*** Begin section ***
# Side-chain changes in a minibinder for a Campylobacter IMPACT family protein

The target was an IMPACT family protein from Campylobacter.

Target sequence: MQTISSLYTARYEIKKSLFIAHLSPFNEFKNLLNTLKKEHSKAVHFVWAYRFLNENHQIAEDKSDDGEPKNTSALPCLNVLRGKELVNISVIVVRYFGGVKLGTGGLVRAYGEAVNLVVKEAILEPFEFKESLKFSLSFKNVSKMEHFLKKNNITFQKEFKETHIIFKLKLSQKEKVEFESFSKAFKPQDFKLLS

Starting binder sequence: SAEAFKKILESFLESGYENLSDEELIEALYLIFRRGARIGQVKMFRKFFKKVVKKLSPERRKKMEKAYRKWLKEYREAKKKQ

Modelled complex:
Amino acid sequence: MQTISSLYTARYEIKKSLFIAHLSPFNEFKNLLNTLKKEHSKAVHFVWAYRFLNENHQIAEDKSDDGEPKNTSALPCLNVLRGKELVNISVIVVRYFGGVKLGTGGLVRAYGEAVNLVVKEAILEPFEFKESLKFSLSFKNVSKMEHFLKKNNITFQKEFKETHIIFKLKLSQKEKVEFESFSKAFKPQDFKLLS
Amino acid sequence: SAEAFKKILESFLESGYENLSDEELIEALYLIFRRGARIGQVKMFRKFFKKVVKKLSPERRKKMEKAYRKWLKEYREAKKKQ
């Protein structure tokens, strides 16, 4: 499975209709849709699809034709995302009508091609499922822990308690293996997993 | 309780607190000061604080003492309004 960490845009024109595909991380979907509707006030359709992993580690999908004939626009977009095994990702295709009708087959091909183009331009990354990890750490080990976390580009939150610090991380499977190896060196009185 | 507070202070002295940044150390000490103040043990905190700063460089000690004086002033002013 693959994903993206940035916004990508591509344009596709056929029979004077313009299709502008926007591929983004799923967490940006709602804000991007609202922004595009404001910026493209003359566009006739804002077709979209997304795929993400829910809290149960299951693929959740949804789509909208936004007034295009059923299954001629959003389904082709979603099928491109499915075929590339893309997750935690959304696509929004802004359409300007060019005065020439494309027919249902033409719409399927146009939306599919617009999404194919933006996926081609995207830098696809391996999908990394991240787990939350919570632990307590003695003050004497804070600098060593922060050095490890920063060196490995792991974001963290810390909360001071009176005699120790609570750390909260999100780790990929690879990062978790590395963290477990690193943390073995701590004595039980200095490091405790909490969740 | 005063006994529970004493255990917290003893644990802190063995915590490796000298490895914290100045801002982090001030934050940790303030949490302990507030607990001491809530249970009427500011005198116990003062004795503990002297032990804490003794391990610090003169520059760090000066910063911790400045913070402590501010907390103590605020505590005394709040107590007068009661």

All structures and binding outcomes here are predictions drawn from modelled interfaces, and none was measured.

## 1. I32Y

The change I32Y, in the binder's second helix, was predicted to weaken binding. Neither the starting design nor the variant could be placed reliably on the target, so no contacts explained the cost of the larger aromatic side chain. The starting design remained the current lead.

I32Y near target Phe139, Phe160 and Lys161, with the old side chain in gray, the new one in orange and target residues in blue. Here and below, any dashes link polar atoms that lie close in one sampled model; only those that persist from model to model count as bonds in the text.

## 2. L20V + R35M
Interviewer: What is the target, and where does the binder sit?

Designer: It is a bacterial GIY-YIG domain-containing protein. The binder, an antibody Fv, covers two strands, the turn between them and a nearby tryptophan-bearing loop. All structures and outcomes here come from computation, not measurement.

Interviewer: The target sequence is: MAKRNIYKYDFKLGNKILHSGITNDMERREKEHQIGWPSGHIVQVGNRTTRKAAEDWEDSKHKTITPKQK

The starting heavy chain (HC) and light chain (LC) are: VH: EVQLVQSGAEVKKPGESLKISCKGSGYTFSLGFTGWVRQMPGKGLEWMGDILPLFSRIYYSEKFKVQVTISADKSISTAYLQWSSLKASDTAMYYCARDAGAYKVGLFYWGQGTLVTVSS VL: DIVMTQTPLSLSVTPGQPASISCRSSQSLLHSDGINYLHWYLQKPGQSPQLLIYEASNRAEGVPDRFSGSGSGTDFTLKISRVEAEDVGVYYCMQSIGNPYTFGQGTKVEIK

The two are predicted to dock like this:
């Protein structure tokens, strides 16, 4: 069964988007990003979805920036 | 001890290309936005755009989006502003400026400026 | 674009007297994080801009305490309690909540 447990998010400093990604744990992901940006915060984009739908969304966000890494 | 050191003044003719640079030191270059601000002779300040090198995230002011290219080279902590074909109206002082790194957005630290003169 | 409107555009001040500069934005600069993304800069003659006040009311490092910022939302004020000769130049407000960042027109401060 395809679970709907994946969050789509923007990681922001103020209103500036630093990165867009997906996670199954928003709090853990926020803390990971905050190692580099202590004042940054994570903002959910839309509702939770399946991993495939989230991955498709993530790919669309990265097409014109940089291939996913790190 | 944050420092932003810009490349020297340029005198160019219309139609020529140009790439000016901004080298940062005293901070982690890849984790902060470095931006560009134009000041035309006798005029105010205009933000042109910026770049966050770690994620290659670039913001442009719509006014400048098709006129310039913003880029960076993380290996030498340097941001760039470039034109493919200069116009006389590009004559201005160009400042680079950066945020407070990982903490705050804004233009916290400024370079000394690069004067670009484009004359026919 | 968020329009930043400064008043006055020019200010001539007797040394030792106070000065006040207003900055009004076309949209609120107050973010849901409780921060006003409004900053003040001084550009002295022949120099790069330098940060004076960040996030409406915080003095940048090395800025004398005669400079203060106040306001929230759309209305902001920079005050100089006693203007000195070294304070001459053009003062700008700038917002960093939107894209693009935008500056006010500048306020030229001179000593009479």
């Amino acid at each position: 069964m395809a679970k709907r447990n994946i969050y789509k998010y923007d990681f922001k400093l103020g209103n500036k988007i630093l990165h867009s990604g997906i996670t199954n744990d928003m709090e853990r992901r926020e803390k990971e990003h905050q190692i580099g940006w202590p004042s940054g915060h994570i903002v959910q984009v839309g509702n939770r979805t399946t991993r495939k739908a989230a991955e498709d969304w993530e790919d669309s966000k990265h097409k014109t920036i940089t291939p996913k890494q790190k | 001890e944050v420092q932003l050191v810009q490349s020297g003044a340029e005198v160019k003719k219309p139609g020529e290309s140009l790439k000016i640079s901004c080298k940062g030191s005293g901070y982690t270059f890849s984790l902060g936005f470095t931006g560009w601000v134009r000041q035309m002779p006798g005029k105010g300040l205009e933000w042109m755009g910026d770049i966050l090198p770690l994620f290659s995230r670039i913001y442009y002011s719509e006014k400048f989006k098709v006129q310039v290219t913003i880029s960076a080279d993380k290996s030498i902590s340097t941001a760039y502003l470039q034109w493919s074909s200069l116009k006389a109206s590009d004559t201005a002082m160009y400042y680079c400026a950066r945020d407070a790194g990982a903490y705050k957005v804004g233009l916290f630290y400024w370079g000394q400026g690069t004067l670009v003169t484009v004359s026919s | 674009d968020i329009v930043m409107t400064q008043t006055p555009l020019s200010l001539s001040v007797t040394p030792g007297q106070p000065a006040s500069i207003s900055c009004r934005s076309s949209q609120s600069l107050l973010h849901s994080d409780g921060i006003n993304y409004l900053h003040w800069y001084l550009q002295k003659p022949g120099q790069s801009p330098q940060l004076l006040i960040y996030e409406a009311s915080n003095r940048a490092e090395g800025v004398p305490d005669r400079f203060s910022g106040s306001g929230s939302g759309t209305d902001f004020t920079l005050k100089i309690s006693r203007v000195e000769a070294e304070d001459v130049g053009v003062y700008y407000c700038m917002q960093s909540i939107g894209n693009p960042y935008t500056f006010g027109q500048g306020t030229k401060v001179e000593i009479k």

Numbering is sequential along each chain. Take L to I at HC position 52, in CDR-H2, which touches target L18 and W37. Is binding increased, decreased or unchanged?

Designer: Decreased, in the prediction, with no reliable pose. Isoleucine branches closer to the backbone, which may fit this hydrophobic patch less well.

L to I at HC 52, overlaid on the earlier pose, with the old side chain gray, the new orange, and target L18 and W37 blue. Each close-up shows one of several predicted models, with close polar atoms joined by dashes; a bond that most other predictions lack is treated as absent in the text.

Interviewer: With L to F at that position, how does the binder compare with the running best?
*** End section ***
_ABOUT THIS EXERCISE_:
Of all the entries above, output exactly the lines between the one holding "The change I32Y, in" and the one holding "Interviewer: The target", inclusive.

_ANSWER TO THIS TASK_:
The change I32Y, in the binder's second helix, was predicted to weaken binding. Neither the starting design nor the variant could be placed reliably on the target, so no contacts explained the cost of the larger aromatic side chain. The starting design remained the current lead.

I32Y near target Phe139, Phe160 and Lys161, with the old side chain in gray, the new one in orange and target residues in blue. Here and below, any dashes link polar atoms that lie close in one sampled model; only those that persist from model to model count as bonds in the text.

## 2. L20V + R35M
Interviewer: What is the target, and where does the binder sit?

Designer: It is a bacterial GIY-YIG domain-containing protein. The binder, an antibody Fv, covers two strands, the turn between them and a nearby tryptophan-bearing loop. All structures and outcomes here come from computation, not measurement.

Interviewer: The target sequence is: MAKRNIYKYDFKLGNKILHSGITNDMERREKEHQIGWPSGHIVQVGNRTTRKAAEDWEDSKHKTITPKQK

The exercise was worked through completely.